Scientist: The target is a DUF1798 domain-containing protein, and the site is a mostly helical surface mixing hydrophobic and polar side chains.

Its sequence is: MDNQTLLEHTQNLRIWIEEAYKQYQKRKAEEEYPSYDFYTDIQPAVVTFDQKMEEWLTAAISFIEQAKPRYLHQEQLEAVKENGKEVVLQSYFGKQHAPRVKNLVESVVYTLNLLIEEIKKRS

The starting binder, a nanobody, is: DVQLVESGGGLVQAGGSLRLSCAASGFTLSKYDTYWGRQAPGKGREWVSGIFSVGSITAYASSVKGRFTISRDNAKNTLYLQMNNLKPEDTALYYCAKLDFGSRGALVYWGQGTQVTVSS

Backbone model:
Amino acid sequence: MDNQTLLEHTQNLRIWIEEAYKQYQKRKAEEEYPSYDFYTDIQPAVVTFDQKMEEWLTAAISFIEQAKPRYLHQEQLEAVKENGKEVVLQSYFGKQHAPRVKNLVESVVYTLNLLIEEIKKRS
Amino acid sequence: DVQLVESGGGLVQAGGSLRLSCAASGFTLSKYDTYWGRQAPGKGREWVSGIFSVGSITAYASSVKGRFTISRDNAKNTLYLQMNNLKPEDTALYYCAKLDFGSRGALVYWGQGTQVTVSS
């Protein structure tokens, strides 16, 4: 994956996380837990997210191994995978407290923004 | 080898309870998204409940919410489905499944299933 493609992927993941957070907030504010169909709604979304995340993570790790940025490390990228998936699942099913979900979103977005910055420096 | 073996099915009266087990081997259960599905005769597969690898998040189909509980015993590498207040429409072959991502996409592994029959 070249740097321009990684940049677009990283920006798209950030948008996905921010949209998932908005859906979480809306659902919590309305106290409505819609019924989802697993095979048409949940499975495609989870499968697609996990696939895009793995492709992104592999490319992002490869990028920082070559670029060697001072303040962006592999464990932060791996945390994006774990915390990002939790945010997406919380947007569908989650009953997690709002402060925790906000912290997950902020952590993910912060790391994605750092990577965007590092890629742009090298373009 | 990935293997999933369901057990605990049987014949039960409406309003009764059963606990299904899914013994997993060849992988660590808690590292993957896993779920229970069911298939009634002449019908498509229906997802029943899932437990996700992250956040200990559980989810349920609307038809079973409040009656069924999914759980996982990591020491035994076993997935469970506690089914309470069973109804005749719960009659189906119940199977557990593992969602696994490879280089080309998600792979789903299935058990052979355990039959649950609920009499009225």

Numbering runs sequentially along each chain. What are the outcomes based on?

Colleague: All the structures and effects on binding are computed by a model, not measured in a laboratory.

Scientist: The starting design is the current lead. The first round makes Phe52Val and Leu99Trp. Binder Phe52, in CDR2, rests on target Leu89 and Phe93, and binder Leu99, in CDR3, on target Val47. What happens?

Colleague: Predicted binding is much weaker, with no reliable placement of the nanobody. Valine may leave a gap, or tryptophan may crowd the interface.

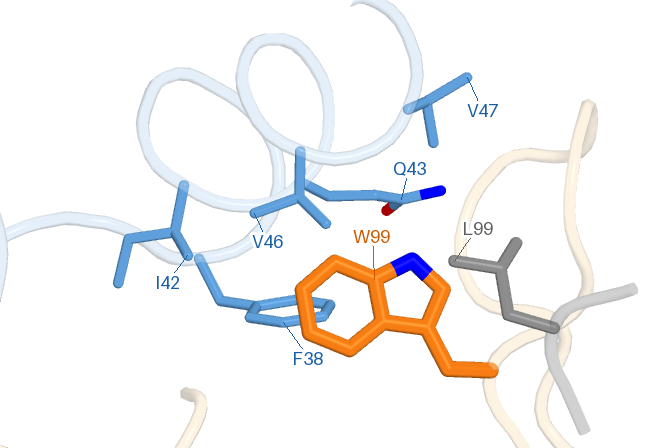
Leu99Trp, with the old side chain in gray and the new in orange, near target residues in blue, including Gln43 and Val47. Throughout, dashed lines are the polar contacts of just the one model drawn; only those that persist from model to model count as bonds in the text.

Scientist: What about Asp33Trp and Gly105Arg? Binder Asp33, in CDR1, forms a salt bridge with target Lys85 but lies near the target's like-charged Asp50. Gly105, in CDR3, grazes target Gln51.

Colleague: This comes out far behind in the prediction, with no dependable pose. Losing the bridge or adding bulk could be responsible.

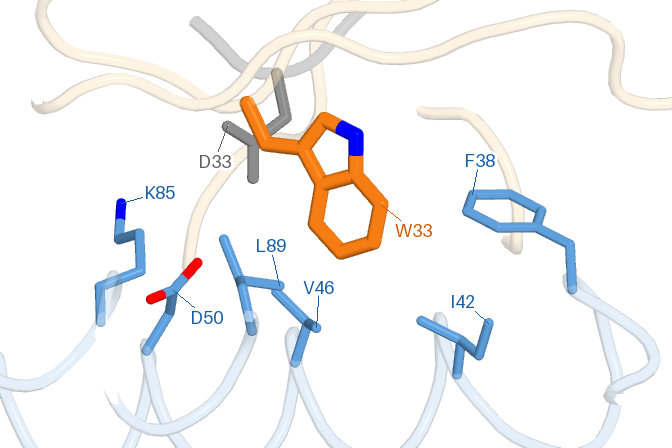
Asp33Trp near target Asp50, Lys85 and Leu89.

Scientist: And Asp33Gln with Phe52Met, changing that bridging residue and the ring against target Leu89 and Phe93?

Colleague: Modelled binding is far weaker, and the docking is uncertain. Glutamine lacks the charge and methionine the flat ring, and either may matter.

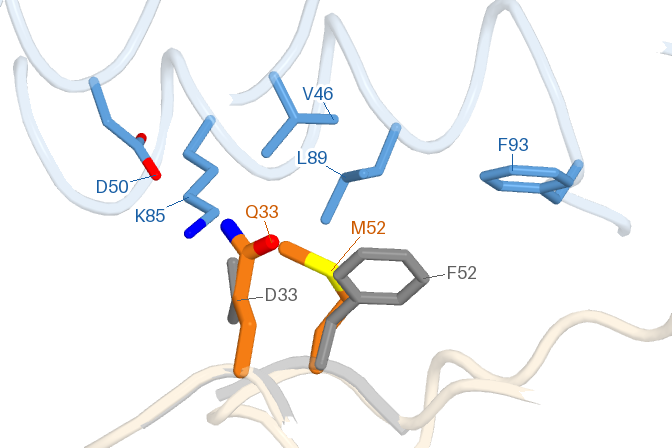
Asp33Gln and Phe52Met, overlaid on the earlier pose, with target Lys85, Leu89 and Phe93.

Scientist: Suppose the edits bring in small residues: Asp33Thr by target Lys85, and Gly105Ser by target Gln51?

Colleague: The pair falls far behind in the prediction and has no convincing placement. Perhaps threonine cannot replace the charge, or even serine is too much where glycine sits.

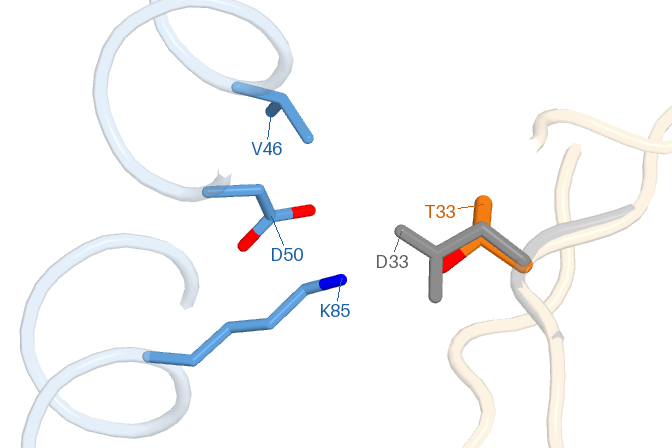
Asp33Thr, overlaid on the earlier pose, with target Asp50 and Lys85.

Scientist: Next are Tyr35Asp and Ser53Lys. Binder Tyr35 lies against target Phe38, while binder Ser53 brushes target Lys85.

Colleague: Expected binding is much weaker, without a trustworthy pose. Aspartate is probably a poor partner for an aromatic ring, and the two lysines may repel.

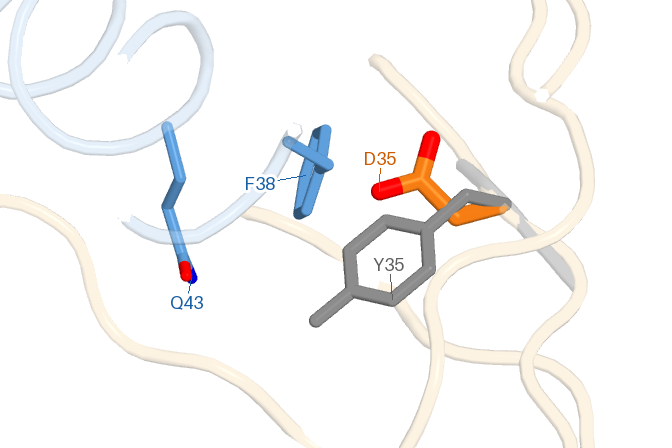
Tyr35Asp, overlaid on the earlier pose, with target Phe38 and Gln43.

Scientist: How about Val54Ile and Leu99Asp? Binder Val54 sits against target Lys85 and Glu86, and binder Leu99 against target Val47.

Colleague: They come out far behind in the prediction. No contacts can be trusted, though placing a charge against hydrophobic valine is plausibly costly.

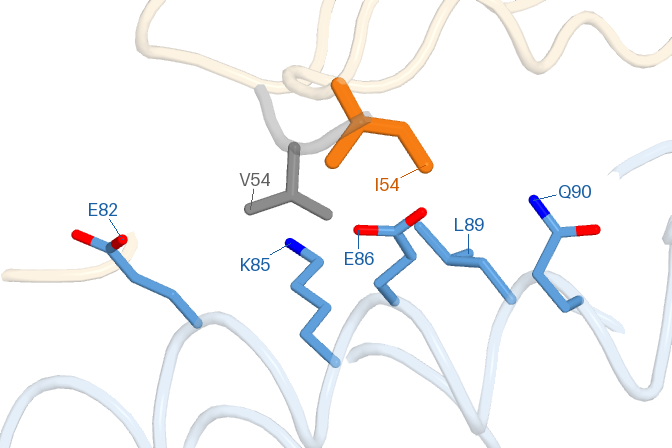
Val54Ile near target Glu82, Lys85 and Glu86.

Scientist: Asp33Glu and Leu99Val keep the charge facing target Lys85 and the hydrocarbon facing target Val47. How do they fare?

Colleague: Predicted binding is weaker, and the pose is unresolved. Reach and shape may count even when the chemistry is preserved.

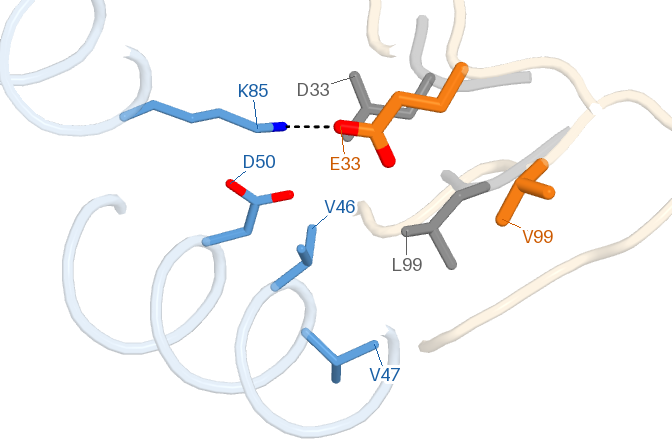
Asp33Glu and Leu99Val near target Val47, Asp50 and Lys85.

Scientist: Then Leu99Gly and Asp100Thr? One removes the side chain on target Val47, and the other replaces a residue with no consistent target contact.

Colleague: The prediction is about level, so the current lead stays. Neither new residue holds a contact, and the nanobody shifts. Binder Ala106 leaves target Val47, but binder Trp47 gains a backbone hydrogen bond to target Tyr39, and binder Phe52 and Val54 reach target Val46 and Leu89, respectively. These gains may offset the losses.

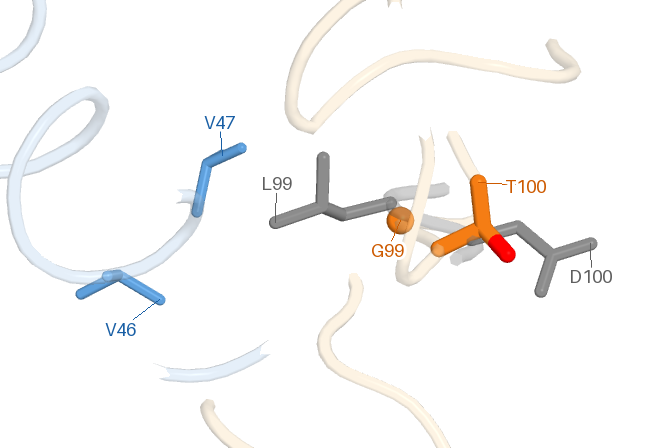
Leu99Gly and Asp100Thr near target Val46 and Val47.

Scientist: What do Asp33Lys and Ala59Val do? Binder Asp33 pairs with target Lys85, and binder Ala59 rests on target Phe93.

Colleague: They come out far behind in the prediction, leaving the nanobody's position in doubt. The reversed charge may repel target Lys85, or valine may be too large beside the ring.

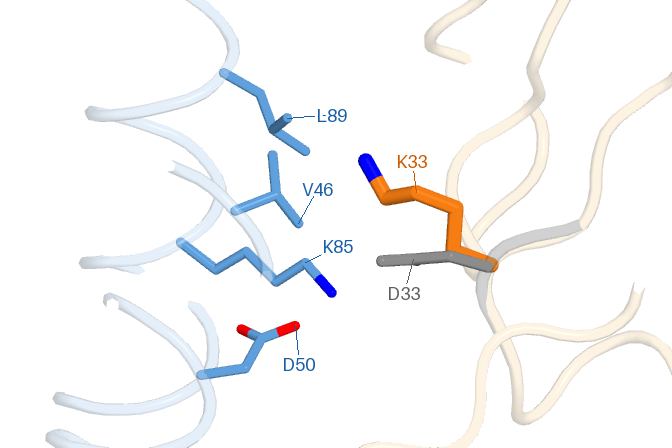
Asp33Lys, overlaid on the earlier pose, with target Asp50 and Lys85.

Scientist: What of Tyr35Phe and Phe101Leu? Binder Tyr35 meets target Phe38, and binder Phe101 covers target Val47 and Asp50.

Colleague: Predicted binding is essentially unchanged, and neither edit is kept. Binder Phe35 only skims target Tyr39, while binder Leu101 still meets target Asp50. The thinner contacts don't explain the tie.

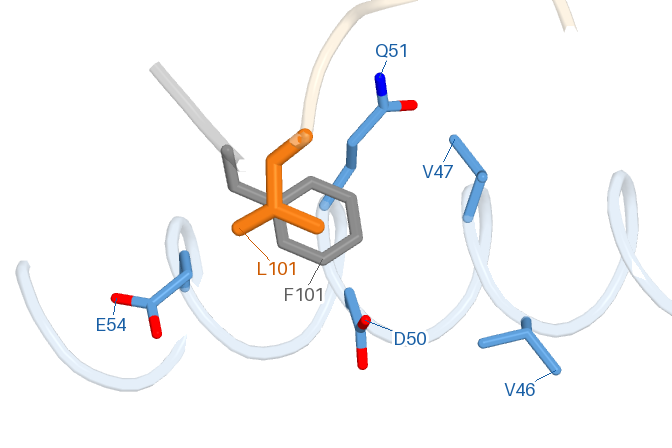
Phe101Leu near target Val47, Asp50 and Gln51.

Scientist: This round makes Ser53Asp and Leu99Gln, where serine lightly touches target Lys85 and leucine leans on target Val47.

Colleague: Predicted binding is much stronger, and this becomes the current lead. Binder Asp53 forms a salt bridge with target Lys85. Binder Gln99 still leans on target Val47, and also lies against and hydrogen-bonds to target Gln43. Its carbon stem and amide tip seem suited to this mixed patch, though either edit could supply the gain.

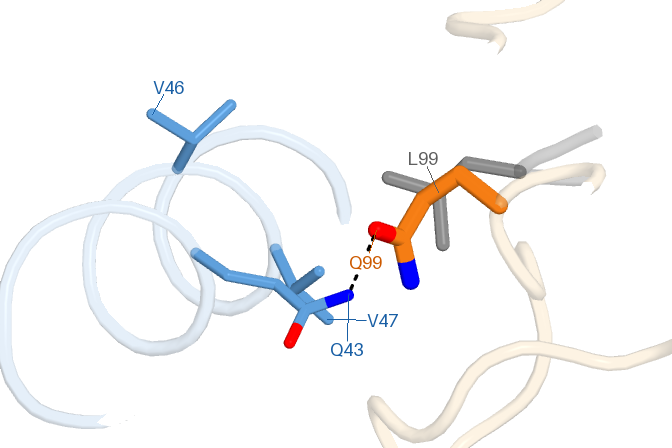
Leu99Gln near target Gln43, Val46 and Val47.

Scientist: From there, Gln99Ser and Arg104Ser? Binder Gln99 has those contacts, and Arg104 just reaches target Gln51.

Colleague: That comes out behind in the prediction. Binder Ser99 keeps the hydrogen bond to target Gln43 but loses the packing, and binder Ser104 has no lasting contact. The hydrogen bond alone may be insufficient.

========================================================================

> [Aim of the exercise]: Working from the entries above, please transcribe only the lines from the line with "Colleague: Expected binding" through the line with "Scientist: Then Leu99Gly", exactly, with both end lines and without pictures.

> [Result for this task]:
Colleague: Expected binding is much weaker, without a trustworthy pose. Aspartate is probably a poor partner for an aromatic ring, and the two lysines may repel.

Tyr35Asp, overlaid on the earlier pose, with target Phe38 and Gln43.

Scientist: How about Val54Ile and Leu99Asp? Binder Val54 sits against target Lys85 and Glu86, and binder Leu99 against target Val47.

Colleague: They come out far behind in the prediction. No contacts can be trusted, though placing a charge against hydrophobic valine is plausibly costly.

Val54Ile near target Glu82, Lys85 and Glu86.

Scientist: Asp33Glu and Leu99Val keep the charge facing target Lys85 and the hydrocarbon facing target Val47. How do they fare?

Colleague: Predicted binding is weaker, and the pose is unresolved. Reach and shape may count even when the chemistry is preserved.

Asp33Glu and Leu99Val near target Val47, Asp50 and Lys85.

Scientist: Then Leu99Gly and Asp100Thr? One removes the side chain on target Val47, and the other replaces a residue with no consistent target contact.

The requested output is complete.